Particles of light that do not make it through the window and which are not
reflected by the surface are absorbed into the structure. The excess energy
is then radiated away as heat.
Sort of.
They are absorbed, which means the (electromagnetic) energy is converted into
other kinds of energy in the structure, be it raising the orbitals of
electrons, wiggling the atoms around a bit, or accelerating it. The excess
energy is not really "excess" as there is no amount of energy a structure is
"permitted" to have. (not counting enough energy to blow it up.

Molecular
motion IS heat. One of the ways energy is dissipated is the ratdiation of
photons (light, be it infra-red or otherwise), another is physical transfer of
momentum (the structure's atoms bounce against air molecules and make the air
molecules go faster). There are more.
The difference between a particle and a wave is the difference between
ripples on the water and the stone you threw in there.

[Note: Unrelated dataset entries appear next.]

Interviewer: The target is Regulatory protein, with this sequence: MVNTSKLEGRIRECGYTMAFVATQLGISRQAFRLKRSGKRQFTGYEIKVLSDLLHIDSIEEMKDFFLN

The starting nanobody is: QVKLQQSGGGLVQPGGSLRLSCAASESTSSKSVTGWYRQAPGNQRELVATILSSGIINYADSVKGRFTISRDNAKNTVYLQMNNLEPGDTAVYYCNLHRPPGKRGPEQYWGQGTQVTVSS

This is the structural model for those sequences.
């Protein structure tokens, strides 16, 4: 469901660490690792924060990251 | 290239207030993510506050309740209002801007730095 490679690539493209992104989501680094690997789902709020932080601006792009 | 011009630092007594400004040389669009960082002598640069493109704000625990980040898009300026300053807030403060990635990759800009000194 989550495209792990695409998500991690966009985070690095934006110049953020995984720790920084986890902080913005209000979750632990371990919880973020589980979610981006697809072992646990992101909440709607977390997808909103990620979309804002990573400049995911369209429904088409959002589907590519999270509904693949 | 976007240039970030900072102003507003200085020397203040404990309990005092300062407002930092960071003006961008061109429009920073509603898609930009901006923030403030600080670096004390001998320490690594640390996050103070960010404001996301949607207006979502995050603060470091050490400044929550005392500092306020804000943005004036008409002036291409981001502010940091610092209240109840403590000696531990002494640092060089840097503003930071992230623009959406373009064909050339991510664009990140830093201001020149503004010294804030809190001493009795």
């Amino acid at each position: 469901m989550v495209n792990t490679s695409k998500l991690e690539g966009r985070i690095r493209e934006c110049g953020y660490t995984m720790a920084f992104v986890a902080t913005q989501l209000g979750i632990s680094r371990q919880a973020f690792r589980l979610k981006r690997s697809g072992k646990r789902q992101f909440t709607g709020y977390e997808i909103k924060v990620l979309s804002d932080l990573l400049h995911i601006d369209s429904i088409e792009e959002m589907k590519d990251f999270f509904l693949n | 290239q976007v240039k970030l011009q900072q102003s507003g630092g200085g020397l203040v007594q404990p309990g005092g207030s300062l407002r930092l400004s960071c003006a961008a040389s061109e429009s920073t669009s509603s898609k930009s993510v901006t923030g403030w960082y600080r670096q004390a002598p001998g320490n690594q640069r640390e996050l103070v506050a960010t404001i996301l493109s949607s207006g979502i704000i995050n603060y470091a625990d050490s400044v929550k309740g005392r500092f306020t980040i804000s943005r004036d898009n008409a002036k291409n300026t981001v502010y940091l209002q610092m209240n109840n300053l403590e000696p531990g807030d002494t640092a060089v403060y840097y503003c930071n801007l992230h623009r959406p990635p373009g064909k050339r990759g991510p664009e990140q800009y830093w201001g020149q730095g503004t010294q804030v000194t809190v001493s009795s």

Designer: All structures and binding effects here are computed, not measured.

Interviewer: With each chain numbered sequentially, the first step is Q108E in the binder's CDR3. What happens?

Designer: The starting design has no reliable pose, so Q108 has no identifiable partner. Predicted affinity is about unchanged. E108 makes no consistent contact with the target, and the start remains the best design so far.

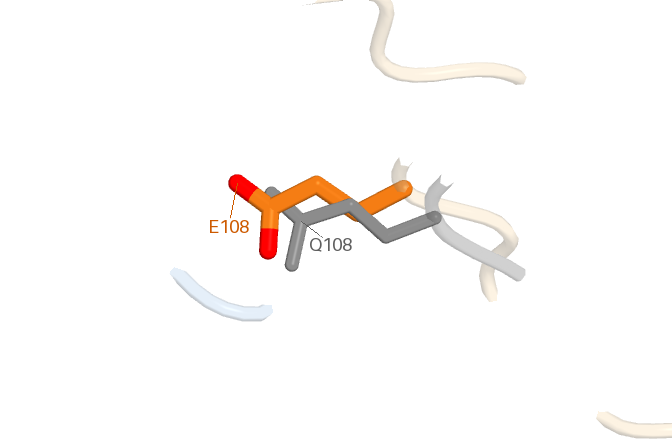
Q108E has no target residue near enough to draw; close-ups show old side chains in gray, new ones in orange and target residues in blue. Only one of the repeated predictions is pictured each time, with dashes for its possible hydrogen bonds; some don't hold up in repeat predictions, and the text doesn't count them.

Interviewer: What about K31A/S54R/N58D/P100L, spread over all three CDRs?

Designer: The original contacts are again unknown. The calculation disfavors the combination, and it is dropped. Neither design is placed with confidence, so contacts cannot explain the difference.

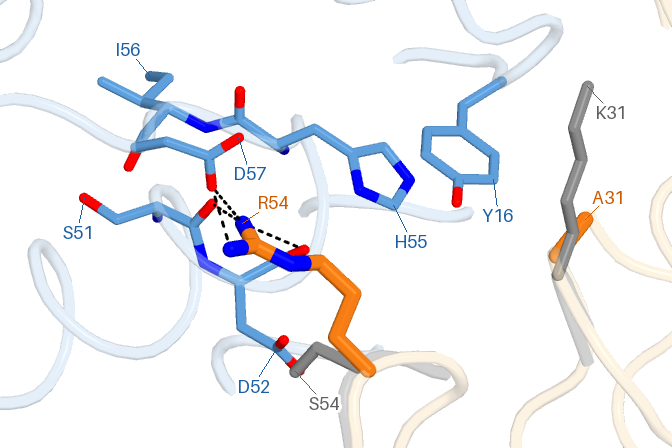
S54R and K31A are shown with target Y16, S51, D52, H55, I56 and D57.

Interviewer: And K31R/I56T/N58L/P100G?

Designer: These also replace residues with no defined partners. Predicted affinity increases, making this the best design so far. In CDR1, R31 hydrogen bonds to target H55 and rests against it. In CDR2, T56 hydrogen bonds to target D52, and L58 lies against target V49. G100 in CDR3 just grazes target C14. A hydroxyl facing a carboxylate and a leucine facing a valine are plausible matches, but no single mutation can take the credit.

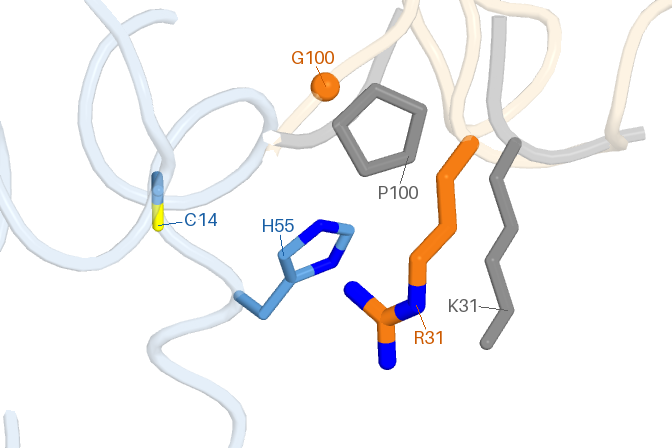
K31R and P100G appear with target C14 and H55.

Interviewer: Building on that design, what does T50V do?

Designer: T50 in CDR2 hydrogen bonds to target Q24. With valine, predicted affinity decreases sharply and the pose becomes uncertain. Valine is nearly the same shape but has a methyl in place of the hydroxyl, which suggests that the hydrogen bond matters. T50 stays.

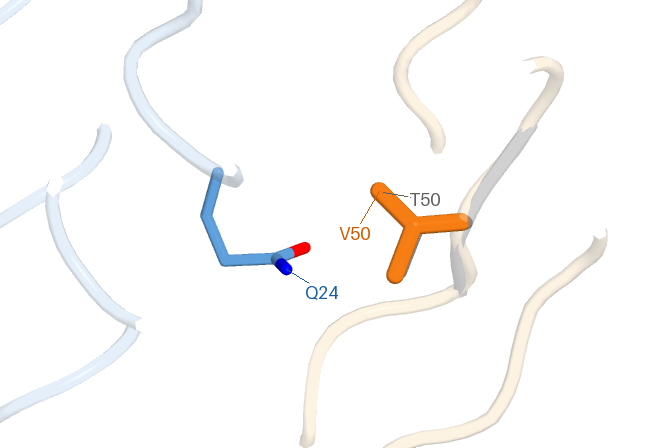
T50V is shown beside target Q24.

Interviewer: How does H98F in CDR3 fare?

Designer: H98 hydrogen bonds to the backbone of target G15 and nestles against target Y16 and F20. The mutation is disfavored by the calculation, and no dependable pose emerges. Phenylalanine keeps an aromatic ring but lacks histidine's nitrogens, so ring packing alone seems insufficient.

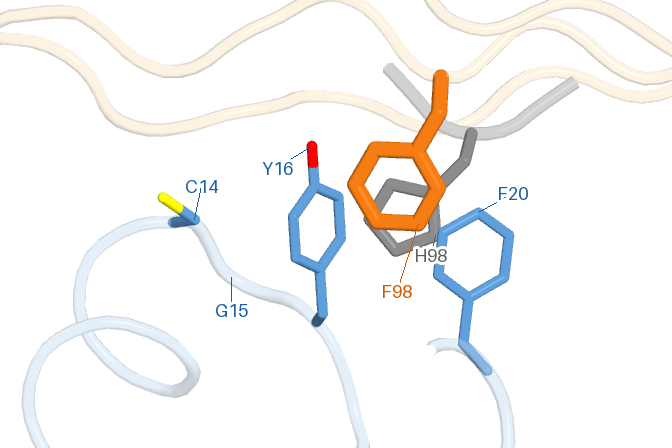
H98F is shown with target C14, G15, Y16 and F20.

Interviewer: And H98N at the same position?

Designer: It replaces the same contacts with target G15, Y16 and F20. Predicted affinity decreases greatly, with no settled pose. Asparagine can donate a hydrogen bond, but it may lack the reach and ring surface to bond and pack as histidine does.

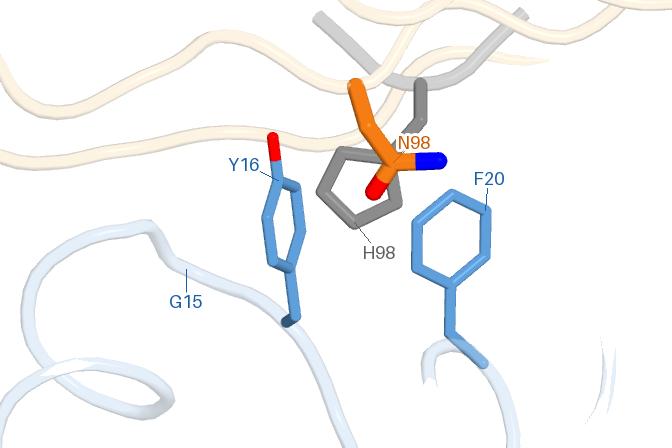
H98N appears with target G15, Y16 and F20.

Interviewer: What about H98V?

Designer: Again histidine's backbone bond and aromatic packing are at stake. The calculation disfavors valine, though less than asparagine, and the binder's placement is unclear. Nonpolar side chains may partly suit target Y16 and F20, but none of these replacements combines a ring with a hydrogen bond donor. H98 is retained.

No, the stone and the water are different things. But light, whether thought
of as waves or as particles, is the same thing. And if you think of light as a
particle, you are wrong. If you think of it as a wave, you are also wrong.
That's just the way the universe was put together - it's not my fault. g.

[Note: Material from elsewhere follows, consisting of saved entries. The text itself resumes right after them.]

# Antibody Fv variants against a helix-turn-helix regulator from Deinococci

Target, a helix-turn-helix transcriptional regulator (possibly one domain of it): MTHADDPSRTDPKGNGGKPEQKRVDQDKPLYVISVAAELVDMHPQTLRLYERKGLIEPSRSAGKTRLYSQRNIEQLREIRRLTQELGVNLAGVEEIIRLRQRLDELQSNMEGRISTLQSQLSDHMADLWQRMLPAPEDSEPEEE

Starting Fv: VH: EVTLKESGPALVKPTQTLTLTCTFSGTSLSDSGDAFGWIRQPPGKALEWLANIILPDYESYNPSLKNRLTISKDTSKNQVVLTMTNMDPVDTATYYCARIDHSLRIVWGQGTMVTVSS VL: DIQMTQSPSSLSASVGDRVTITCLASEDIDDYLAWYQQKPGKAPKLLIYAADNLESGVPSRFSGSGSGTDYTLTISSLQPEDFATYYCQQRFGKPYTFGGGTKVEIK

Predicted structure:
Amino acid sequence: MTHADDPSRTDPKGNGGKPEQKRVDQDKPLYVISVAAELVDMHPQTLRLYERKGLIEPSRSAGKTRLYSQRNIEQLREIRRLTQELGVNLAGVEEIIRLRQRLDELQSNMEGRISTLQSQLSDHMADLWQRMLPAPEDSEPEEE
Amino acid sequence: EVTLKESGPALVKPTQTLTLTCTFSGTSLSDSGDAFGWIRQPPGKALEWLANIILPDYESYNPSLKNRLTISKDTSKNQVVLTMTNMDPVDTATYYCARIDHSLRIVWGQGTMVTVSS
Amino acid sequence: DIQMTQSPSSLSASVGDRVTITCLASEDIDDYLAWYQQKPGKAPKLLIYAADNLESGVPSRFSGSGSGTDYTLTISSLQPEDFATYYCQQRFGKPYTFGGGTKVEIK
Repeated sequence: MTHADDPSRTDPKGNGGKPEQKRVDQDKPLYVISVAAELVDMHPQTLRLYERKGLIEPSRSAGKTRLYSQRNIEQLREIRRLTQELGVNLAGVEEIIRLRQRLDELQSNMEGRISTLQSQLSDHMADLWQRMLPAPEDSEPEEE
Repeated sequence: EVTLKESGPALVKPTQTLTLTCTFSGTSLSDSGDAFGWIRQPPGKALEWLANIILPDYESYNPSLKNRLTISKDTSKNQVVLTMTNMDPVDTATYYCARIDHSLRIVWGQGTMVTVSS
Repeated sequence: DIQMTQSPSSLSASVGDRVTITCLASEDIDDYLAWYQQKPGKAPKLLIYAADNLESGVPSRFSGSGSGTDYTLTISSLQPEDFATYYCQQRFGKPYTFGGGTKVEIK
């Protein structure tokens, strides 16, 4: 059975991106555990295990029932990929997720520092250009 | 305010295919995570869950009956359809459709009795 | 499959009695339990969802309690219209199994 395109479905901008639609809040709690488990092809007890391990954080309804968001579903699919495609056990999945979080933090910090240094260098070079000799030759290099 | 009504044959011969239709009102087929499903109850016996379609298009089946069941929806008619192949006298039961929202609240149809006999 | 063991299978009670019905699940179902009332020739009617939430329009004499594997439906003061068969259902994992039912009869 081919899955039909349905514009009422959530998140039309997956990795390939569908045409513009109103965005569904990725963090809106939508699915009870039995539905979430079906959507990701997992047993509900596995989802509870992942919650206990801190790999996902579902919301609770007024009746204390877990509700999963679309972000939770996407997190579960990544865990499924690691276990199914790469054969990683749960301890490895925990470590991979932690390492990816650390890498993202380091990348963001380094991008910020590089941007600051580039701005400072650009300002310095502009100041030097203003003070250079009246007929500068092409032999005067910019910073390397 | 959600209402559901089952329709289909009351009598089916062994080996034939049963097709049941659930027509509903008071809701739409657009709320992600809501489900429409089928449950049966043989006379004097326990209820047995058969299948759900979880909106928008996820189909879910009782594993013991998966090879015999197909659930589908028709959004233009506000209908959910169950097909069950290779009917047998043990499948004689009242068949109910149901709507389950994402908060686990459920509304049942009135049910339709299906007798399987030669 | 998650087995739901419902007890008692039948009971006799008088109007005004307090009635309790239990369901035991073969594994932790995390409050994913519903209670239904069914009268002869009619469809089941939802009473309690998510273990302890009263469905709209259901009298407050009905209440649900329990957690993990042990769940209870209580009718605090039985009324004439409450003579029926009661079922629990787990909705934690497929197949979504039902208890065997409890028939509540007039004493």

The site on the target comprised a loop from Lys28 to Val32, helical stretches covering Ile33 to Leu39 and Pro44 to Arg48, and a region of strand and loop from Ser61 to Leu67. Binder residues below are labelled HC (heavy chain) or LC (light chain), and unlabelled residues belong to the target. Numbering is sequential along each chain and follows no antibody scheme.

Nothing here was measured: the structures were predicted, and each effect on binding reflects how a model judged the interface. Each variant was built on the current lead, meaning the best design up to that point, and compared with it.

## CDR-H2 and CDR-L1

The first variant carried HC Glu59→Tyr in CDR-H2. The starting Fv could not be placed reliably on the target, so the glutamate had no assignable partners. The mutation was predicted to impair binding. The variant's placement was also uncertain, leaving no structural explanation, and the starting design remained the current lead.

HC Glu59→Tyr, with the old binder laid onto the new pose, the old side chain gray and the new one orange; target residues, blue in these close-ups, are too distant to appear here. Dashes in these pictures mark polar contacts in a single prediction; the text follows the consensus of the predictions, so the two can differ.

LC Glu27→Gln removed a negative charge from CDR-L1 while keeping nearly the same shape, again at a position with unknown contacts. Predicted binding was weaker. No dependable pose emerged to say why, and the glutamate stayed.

It is a fundamental axiom of physics that for very small particles
you can measure either the wave or the particle, but not both
simultaneously.
True enough.
The reason is there is nothing small enough to see both.
Never thought of it that way, but I don't think it's quite right. I thnk the
reason is more fundamental. "Stuff" is just made of something we don't
understand, and the ways we have though of so far are inadequate when put to
the test, though they make perfect sense in the macroscopic sense.
The light bulb does not create photons. It emits photons that are already
stored in the bulb.
The bulb too does create photons... photons that didn't exist before. It does
so by resisting the motion of electons, and therefore sucking some of their
energy into making the bulb hot, and this releases energy in the form of
photons.
Ok, so just what IS a photon?
Think of an electric field that points up and down, and keeps on switching
directions at some rate. Now think of a magnetic field that points left and
right, but switches directions at the same rate, just a bit out of phase. As
the electric field collapses it generates a magnetic field, and as the magnetic
field collapses it generates an electric field, and the two chase each other at
the speed of light. It's not a perfect description, but it's pretty close to
what a photon is.
It takes energy to make these fields wiggle like that, the energy comes from
the motion of electons in their orbitals. When things happen just right, the
electron collapses, exhausted, back into a lower orbital, and a spurt of energy
in the form of the wiggling Electric and Magnetic fields shoots out. A photon
has been emitted. That's where they come from.